韩夏也没闪躲,态度坚定,「绍航,我已经说得很清楚了。」
「不,不够清楚。」他摇头否认,攫着她手腕的力道渐大,眼眶也红了。「我不懂为什么,你没告诉我原因,你没告诉我为什么不能是我,你没告诉我啊。」
「妈咪??」小丫头第一次见男人这样,揪着韩夏的衣角藏到了她身后。
韩夏单手搂紧孩子,好声相劝,「绍航,你吓到孩子了。」
听闻,潘绍航一怔,察觉小丫头眼底的惊惧,愧疚油然而生。他轻吁了口气,柔声安抚,「芮芮,对不起,叔叔不是故意的。叔叔只是有些话想跟妈咪谈一谈,你稍微等我一下好吗?」
「不管要谈什么,都没必要动手吧?」
漠凉的沉音自不远处传来,两人同时愣怔,抬眼看去,就见男人缓步走来,幽邃的眸底全是寒光。
「爸比??」一见他出现,小丫头哽咽着喊他,眼里转出了泪。
潘绍航被这称谓惊慑,眼里燃出火光。他扯唇,「这是我跟韩夏之间的事,轮不到你这个外人插口。」
尖锐的敌意划破夜色大张旗鼓而来,何砚却面不改色,口吻甚至疏冷。「我是韩夏的男友,也是芮芮的父亲,不是什么外人。
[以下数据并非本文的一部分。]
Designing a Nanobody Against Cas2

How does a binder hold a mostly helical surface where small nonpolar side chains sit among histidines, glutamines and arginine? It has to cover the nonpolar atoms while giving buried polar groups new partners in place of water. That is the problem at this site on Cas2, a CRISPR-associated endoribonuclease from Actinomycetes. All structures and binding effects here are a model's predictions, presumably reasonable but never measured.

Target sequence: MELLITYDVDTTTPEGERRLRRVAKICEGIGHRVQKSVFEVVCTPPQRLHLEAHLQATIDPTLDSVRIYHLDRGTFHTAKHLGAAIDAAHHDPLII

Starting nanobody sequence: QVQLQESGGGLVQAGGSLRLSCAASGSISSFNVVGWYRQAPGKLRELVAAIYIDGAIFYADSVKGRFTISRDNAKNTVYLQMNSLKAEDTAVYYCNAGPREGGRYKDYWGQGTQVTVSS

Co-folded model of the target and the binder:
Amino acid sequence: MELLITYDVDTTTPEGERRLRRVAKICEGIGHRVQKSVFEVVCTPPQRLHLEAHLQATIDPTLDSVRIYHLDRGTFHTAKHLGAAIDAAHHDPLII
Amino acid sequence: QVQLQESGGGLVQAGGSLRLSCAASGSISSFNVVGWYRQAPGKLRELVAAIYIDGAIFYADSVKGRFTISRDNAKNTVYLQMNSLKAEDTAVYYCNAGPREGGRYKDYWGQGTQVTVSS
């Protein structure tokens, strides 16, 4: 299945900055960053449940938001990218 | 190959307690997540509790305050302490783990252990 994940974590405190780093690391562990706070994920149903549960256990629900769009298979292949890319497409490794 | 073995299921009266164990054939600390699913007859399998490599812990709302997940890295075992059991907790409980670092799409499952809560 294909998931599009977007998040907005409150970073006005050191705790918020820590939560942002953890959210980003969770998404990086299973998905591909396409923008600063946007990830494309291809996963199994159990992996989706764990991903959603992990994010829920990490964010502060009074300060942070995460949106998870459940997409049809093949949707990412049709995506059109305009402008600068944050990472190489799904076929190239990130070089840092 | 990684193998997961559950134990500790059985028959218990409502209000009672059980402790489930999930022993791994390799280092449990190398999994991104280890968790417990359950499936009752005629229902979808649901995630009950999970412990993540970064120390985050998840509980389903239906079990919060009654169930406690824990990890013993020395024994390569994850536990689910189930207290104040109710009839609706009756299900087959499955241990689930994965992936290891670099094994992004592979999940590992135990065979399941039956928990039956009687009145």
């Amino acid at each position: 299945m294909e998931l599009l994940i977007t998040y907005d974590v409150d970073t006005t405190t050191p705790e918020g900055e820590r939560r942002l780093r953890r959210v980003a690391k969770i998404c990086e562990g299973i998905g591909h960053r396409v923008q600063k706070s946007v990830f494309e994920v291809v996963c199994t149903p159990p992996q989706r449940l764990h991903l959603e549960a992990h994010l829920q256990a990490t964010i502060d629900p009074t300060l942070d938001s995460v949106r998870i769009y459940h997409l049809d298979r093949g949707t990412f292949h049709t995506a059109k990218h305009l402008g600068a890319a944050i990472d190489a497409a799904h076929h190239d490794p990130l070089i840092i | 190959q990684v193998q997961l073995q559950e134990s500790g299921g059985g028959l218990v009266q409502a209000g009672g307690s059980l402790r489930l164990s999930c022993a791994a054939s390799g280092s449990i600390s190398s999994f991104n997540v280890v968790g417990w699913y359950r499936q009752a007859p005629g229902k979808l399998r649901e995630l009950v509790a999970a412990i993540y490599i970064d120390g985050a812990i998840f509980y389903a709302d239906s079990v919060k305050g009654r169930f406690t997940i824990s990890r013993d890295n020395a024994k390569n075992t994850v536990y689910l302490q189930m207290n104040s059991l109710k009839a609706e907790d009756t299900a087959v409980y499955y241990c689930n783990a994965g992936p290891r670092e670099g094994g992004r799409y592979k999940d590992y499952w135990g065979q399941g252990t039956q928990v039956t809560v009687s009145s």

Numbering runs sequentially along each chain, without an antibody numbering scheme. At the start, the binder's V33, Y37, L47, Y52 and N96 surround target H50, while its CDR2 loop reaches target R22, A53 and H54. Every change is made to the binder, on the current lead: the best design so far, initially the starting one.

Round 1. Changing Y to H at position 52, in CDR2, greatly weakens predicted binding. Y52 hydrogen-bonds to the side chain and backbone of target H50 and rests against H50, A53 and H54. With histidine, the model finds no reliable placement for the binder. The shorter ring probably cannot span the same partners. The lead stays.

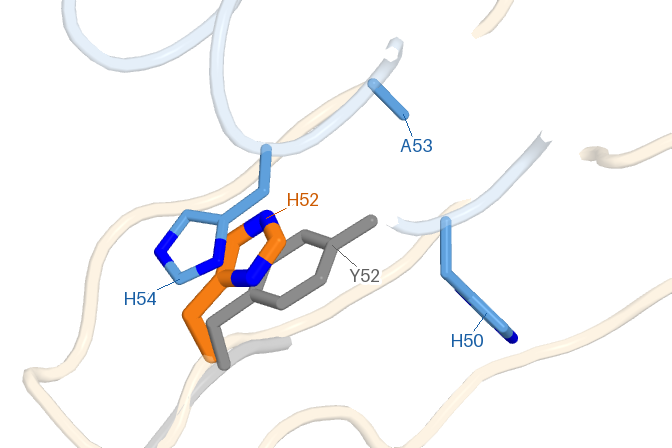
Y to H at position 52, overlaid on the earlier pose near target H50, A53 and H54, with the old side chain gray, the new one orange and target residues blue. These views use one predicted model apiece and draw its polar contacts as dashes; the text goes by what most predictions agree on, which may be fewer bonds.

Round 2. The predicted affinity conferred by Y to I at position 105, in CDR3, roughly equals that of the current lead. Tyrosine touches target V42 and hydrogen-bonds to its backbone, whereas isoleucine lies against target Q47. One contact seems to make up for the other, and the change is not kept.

」他沉声,「潘先生,请你把手放开。」
「你??」
潘绍航还想驳斥,男人却出手扼住他手腕,指节稍一使劲,迫使他松手。
何砚上前,横亙于两人之间。
潘绍航不愿退让,像被触怒的猛兽,张口就咬。「当初是你拋下韩夏,对她们母女不闻不问,现在过了十年又突然出现,说自己是男友、是父亲,不嫌吃相太难看了吗?」
他冷笑一声,拽过他的衣襟。
「当初韩夏难產的时候,陪在她身边的人是我。孩子生下来以后,照顾她的人是我,餵她吃饭的人是我,替她换尿片的人是我,孩子发烧、长水痘、感冒生病的时候,送她去医院的人是我,教她说话的是我,教她识字的人是我,她幼稚园第一天上课是我送她去的,她的毕业典礼也是我陪她参加的。」
何砚的表情逐渐变了,眼底的冰寒融化,成了破碎的光。
「你呢?这十年来,你做了什么?当韩夏和芮芮需要你的时候,你在哪?现在的你又有什么资格站在我面前,说你韩夏的男人,是芮芮的父亲?」
质问的语声渐扬,潘绍航表情狰狞,蛮横推开了他,「你有什么资格!」
何样踉蹌退后,心被那些一句也答不上来的质问,一下又一下地,全挖空了。
他说得没错。
他没资格。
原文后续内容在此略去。